# BRIEF
Given the records below, the lines starting at the line with "Tutor: It is" and ending at the line with "I13T is overlaid" should be output exactly, both end lines kept and pictures left out.
BEGIN ENTRIES SUPPLIED
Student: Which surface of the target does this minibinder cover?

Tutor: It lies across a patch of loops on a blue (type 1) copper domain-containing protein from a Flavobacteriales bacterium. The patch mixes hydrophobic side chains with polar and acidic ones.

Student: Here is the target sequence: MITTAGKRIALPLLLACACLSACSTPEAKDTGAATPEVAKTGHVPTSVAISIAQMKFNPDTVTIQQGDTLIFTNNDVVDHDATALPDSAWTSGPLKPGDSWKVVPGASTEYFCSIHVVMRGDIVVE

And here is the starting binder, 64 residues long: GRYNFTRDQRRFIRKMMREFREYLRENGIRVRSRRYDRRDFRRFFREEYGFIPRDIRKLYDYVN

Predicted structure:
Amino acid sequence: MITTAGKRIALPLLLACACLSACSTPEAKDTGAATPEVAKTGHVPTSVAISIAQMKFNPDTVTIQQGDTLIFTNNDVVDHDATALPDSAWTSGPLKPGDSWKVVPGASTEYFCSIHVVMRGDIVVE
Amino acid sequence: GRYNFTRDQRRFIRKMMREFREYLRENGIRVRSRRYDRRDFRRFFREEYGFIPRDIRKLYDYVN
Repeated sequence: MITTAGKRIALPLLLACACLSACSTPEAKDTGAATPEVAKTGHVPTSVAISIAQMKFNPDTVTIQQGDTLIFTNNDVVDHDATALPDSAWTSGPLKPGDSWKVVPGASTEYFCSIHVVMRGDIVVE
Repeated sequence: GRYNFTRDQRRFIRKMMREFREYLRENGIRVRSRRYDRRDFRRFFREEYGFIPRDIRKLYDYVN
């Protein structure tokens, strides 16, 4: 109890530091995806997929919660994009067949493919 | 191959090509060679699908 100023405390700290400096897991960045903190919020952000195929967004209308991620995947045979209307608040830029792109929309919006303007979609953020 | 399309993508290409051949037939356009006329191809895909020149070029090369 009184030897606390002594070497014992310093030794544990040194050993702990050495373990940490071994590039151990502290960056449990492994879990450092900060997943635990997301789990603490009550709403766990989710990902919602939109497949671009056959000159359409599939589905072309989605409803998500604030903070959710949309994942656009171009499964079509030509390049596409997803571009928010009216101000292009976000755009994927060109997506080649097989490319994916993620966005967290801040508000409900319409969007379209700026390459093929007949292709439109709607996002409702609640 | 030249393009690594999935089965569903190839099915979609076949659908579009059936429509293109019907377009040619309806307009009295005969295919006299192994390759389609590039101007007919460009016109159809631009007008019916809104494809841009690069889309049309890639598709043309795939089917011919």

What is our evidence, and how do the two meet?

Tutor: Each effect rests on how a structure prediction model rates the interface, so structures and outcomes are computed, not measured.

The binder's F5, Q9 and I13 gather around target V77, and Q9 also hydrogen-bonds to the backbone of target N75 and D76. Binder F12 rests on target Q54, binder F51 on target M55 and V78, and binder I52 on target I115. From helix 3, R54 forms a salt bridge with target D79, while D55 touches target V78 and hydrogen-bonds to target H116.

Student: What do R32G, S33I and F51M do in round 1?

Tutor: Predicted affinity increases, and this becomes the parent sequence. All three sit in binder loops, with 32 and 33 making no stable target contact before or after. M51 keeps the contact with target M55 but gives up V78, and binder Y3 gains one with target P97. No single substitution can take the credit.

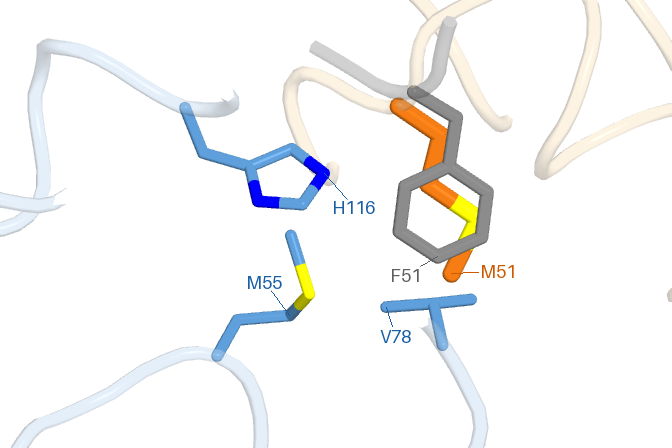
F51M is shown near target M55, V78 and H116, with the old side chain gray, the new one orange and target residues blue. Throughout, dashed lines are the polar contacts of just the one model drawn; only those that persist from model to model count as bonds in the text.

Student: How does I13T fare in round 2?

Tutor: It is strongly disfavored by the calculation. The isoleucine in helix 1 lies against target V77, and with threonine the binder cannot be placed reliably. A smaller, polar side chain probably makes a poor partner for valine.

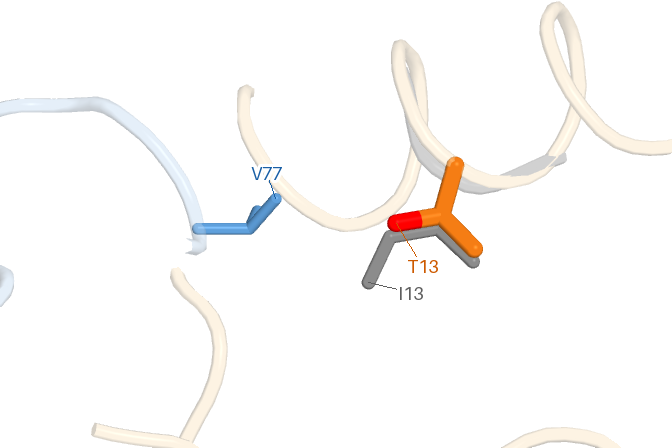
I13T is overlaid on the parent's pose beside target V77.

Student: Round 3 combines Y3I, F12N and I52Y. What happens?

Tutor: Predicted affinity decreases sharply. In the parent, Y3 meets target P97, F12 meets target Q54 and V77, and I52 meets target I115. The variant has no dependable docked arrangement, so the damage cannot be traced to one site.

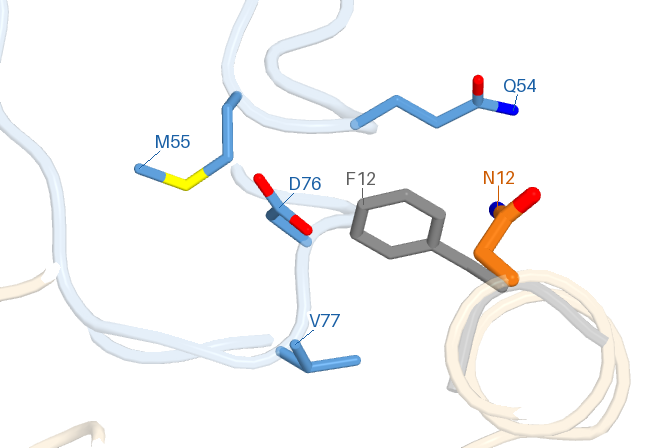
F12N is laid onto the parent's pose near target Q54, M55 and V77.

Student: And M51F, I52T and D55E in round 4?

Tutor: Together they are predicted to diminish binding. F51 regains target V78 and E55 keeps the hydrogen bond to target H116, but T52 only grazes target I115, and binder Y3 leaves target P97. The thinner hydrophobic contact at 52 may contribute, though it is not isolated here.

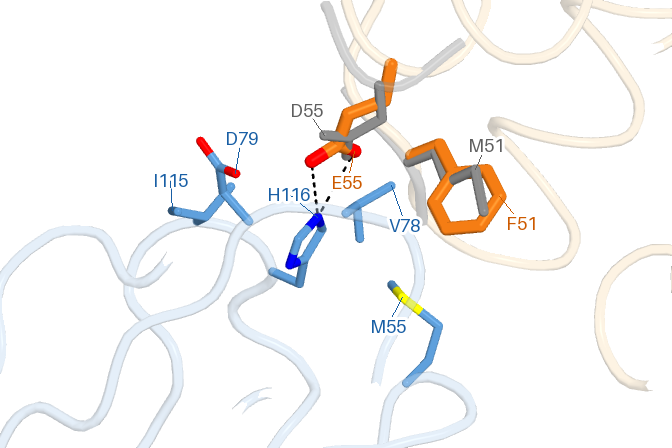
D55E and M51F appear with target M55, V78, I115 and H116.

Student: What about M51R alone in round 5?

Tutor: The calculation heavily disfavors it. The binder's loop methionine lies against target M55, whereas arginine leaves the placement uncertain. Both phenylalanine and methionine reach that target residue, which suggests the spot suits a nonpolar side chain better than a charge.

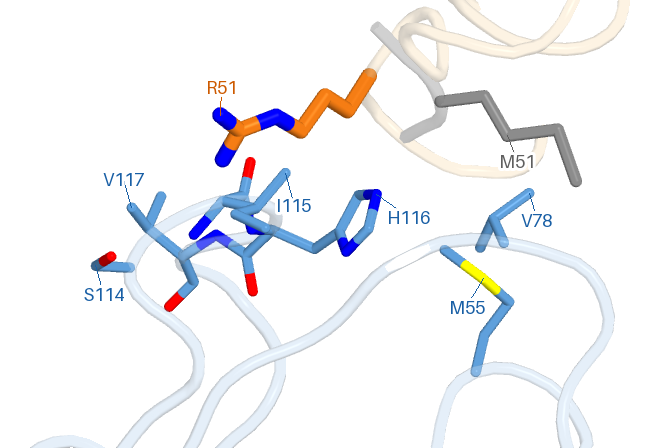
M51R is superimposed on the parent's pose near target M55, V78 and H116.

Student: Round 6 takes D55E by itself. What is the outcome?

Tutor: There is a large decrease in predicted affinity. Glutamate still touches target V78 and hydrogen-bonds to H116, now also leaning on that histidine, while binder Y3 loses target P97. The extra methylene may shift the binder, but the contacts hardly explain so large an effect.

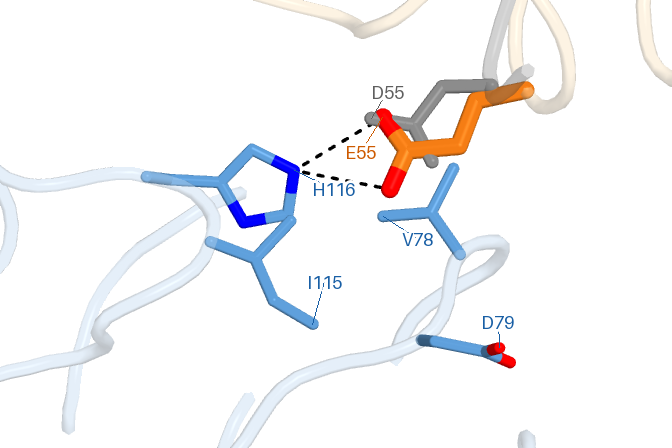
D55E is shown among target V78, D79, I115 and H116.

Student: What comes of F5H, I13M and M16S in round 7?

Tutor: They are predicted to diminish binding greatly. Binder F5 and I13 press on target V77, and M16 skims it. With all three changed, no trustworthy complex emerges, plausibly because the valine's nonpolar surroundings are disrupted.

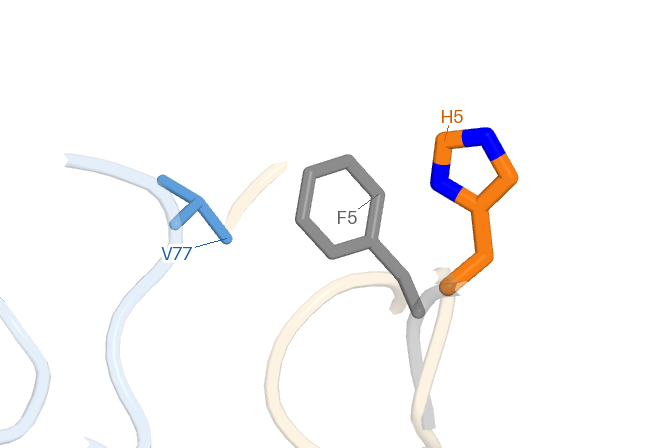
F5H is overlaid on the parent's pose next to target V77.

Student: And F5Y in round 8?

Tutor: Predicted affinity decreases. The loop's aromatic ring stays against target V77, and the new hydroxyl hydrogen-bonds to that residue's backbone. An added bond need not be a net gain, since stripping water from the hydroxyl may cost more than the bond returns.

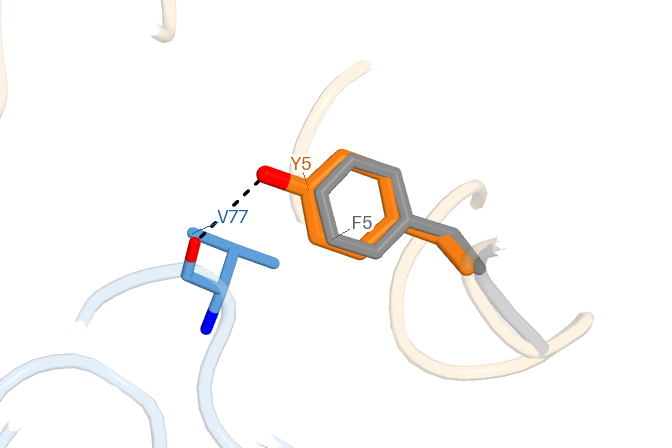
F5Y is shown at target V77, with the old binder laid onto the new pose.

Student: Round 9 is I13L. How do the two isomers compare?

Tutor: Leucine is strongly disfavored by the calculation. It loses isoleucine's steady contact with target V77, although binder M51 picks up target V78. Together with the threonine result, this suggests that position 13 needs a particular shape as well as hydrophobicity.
END ENTRIES SUPPLIED
# ANSWER SPACE
Tutor: It is strongly disfavored by the calculation. The isoleucine in helix 1 lies against target V77, and with threonine the binder cannot be placed reliably. A smaller, polar side chain probably makes a poor partner for valine.

I13T is overlaid on the parent's pose beside target V77.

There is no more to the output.